→ Exercise directions: Exact wording is needed for every line from the one holding "All structures and" to the end of the records below; write those lines out and omit the pictures.

[Data excerpts]
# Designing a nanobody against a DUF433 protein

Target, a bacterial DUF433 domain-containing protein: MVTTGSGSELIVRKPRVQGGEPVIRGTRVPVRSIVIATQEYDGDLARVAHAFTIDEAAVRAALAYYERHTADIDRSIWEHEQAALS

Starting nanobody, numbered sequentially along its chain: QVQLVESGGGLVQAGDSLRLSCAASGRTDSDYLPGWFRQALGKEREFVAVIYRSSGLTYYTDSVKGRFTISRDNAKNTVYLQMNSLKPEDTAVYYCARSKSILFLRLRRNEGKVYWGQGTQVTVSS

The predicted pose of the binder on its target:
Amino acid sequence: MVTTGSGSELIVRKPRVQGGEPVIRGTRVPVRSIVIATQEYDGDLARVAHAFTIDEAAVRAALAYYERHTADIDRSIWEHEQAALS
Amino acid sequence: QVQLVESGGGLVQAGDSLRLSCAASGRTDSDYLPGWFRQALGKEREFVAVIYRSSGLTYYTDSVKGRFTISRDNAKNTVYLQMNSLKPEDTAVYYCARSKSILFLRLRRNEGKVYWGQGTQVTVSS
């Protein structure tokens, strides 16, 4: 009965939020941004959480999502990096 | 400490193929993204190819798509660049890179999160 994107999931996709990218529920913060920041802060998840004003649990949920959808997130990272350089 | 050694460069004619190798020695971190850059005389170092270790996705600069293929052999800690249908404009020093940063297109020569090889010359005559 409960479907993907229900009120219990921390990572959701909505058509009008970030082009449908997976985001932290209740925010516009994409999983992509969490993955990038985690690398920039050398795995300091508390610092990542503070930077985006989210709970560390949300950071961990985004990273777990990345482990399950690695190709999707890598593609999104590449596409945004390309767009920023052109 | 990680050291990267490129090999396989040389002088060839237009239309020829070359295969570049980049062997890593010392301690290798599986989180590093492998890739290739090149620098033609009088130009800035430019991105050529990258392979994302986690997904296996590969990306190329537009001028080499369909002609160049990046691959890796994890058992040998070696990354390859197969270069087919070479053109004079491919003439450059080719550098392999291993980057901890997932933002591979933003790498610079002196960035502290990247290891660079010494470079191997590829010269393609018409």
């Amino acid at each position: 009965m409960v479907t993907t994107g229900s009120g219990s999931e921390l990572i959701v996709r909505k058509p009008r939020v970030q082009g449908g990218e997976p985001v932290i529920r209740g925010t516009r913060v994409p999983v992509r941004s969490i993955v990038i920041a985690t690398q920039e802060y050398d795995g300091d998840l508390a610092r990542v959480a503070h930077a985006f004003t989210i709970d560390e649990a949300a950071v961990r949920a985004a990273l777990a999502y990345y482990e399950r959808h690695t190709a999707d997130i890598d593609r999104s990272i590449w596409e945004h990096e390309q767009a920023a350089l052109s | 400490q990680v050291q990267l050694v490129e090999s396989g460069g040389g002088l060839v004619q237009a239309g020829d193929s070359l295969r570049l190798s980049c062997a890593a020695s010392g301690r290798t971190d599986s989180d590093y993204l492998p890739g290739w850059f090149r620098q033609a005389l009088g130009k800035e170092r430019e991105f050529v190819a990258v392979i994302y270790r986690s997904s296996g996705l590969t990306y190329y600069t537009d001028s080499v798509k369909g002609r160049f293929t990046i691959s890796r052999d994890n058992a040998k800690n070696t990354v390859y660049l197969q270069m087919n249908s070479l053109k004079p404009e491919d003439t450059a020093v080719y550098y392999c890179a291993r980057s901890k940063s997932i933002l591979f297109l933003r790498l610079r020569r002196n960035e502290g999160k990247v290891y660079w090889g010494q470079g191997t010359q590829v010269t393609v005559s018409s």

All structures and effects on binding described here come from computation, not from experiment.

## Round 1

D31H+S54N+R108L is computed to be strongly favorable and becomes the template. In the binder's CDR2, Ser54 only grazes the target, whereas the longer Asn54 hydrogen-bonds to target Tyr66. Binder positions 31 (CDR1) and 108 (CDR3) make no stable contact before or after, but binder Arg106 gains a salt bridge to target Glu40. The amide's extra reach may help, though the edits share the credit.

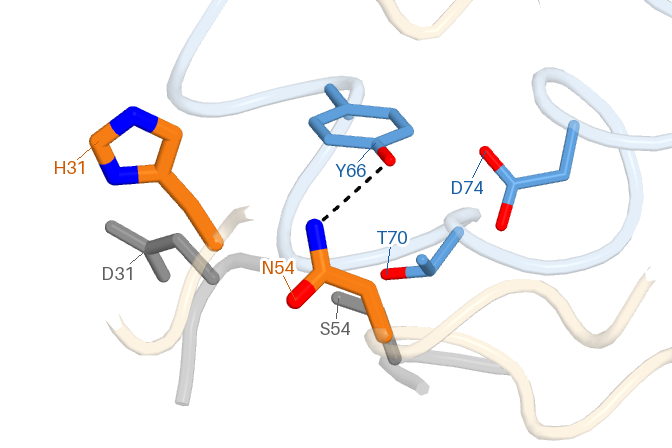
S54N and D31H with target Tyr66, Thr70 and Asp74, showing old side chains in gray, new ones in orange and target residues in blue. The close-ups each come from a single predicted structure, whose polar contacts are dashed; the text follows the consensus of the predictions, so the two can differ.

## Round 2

→ Exercise answer:
All structures and effects on binding described here come from computation, not from experiment.

## Round 1

D31H+S54N+R108L is computed to be strongly favorable and becomes the template. In the binder's CDR2, Ser54 only grazes the target, whereas the longer Asn54 hydrogen-bonds to target Tyr66. Binder positions 31 (CDR1) and 108 (CDR3) make no stable contact before or after, but binder Arg106 gains a salt bridge to target Glu40. The amide's extra reach may help, though the edits share the credit.

S54N and D31H with target Tyr66, Thr70 and Asp74, showing old side chains in gray, new ones in orange and target residues in blue. The close-ups each come from a single predicted structure, whose polar contacts are dashed; the text follows the consensus of the predictions, so the two can differ.

## Round 2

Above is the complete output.